I had a hunch about why my arbol chiles, which I knew to be impressively spicy, weren’t imparting much fire to my gōngbǎo. To test it, I touched an intact chile to my tongue. Nothing. Then I opened up a chile and tasted the interior. Ouch. There was plenty of heat on the inside since most capsaicin resides in the ribs of chiles, but there wasn’t enough time or moisture in my recipe to coax that flavor through the tough skin.
So for my next batch, I halved the chiles lengthwise to expose as much of their spicy interiors as possible. (But to ensure that I didn’t overwhelm my tasters with heat, I jostled the chiles until all the seeds fell out.) And to aid the distribution of the grated ginger and minced garlic, I put them in a small bowl and stirred in 1 tablespoon of oil.

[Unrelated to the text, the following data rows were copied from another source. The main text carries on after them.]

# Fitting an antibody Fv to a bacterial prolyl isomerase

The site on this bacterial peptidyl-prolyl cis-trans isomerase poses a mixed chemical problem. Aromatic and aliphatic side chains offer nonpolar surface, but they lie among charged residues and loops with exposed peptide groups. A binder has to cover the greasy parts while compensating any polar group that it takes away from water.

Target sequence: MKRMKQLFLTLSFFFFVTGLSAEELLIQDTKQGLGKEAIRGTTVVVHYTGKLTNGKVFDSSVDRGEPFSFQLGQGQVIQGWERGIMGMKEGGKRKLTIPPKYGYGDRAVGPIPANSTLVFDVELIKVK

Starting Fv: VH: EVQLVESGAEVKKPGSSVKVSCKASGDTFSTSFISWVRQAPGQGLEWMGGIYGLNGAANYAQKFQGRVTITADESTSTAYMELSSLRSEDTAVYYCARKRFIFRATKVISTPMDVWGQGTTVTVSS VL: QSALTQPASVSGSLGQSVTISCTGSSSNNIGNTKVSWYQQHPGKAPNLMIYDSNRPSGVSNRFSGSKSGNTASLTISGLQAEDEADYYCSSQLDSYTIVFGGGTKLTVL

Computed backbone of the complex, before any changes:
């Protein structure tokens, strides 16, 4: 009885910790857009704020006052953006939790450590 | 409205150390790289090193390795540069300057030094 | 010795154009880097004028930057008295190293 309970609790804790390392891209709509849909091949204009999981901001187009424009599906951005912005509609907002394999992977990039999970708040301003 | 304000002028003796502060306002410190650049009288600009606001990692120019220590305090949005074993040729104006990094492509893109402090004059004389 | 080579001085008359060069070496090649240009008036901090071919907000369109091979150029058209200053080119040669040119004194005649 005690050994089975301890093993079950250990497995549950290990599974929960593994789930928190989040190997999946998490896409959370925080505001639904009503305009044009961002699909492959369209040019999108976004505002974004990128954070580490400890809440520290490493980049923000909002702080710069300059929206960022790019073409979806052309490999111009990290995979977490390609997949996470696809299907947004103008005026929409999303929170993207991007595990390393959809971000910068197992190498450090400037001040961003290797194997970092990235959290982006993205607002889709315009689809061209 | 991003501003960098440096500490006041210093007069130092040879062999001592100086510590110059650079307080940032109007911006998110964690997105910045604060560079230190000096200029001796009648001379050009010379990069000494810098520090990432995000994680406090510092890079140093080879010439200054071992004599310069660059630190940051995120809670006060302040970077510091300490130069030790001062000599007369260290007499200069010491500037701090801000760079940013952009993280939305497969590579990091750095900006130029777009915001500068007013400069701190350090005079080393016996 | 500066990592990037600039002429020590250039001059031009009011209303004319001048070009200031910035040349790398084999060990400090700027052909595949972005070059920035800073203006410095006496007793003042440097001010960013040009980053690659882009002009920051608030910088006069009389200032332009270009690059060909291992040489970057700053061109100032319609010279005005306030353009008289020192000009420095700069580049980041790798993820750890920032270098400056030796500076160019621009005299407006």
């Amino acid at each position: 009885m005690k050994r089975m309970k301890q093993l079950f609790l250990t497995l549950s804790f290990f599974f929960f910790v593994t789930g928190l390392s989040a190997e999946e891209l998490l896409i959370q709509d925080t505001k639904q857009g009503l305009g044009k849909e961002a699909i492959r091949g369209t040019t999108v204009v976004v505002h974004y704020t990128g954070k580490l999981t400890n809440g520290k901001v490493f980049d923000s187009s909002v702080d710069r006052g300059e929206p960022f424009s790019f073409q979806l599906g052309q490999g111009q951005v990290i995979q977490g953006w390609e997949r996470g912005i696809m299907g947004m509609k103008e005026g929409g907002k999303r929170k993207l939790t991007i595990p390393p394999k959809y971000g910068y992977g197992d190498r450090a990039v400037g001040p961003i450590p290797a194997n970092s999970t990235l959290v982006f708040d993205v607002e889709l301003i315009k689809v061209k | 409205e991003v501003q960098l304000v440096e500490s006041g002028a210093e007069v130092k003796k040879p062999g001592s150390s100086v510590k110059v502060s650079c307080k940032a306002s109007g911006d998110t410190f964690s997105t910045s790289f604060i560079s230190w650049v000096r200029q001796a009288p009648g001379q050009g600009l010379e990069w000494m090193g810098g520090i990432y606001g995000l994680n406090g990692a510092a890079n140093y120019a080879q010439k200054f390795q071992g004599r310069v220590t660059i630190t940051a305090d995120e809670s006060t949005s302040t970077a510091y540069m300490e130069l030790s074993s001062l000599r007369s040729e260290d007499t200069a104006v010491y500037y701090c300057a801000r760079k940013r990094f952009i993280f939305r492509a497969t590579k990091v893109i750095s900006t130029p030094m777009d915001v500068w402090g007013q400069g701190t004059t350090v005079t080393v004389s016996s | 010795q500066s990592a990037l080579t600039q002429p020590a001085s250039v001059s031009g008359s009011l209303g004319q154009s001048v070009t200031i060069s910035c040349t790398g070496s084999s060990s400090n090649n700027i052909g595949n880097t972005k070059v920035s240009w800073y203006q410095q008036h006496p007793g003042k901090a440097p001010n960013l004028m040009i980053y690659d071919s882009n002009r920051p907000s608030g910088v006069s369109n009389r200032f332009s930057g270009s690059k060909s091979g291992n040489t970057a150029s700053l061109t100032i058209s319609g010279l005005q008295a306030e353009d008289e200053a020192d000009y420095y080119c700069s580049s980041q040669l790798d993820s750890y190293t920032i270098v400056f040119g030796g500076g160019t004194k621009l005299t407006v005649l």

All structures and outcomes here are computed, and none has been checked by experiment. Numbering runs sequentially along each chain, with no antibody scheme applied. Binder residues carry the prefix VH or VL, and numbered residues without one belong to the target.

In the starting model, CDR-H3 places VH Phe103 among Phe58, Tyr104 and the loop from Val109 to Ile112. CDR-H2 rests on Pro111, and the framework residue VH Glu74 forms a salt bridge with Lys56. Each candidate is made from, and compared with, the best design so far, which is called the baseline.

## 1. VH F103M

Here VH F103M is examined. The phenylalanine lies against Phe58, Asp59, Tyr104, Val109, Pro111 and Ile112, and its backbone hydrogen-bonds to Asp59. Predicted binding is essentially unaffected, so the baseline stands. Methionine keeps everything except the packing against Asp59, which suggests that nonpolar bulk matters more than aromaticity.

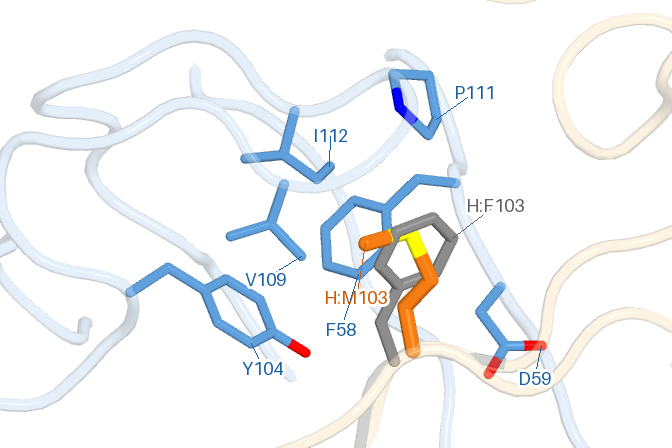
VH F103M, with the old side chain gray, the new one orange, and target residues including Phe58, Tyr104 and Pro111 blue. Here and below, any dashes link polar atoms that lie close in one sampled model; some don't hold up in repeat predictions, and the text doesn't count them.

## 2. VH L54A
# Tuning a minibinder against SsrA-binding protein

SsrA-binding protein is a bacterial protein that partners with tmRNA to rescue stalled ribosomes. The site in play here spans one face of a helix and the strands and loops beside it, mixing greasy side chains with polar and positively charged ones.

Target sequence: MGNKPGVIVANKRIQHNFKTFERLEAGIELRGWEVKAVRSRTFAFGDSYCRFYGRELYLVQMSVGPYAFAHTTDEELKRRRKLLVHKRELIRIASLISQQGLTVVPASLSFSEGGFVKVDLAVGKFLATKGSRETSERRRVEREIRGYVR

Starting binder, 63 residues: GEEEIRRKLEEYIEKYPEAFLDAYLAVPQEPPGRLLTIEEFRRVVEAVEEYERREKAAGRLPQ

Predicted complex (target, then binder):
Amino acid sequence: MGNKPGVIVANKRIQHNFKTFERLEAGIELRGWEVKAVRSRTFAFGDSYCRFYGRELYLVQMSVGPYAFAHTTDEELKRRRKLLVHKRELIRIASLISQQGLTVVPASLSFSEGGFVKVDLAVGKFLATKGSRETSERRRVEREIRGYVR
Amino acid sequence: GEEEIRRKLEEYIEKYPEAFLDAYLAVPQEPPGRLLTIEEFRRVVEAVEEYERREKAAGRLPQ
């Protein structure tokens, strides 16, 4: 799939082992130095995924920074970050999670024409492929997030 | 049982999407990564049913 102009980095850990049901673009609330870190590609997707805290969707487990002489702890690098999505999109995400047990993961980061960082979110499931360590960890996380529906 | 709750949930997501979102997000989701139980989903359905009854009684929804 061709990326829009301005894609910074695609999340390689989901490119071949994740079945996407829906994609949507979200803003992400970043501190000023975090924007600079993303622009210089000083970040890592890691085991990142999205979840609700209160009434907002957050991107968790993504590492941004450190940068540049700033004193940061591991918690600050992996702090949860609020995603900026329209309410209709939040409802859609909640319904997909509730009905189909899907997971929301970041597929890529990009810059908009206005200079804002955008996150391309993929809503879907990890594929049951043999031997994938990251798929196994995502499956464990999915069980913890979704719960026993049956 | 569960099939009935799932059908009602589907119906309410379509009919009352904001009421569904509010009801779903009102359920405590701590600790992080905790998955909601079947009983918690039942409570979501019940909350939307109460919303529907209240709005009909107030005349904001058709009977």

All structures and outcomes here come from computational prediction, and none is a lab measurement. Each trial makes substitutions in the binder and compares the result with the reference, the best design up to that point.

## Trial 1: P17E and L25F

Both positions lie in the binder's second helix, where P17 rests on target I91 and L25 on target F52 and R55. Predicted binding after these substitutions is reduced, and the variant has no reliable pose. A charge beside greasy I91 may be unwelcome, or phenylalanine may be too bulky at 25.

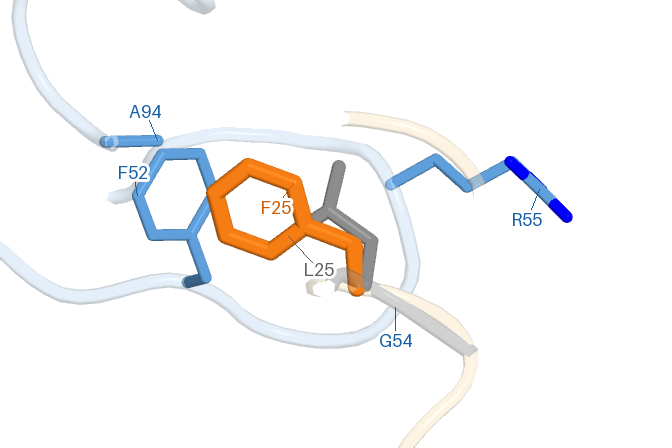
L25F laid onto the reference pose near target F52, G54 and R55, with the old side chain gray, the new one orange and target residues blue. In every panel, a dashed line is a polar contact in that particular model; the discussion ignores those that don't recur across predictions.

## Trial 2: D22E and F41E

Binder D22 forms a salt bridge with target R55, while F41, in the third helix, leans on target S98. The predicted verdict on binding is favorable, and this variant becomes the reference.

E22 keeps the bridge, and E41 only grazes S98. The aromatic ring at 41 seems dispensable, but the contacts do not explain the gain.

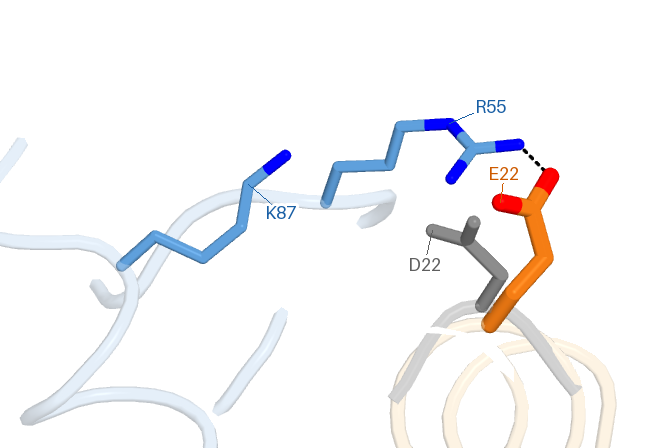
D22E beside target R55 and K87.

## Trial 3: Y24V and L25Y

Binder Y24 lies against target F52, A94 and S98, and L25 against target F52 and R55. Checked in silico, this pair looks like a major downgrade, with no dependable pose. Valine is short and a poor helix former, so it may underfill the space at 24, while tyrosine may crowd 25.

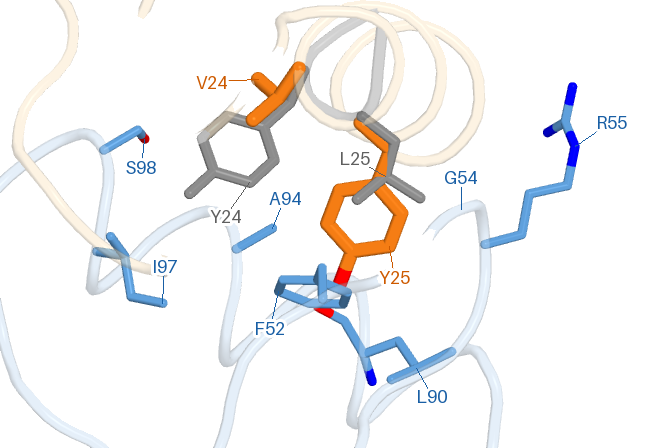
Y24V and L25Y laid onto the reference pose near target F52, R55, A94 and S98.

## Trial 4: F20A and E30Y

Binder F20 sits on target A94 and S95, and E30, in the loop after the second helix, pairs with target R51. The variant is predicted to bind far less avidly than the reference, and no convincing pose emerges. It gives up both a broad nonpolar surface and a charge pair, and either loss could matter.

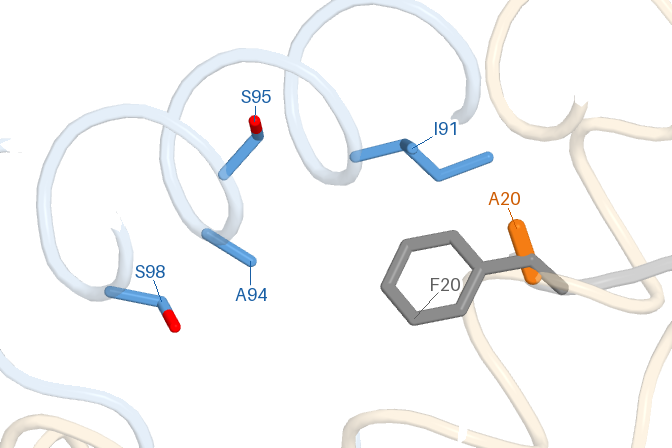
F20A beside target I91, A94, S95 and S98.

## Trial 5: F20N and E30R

I also tweaked the order of operations a bit. Because I wanted the peanuts to be as toasty and crunchy as possible, I cooked them first in a teaspoon of oil and then transferred them to a plate, where they would continue to crisp as they cooled. Then I stir-fried the halved chiles and the ground peppercorns and added the ginger and garlic, which dispersed with minimal persuasion, thanks to their coating of oil. Then the chicken went in. I covered the skillet, and when the chicken was mostly cooked, I added the celery. The sauce went in, and only when it was fully reduced did I add the peanuts, along with the scallions, so both would maintain their texture.
With its lightly glazed components and hallmark sensations of spice, tingle, crunch, crispness, and juiciness in every bite, this version of gōngbǎo chicken was as sensational as it gets.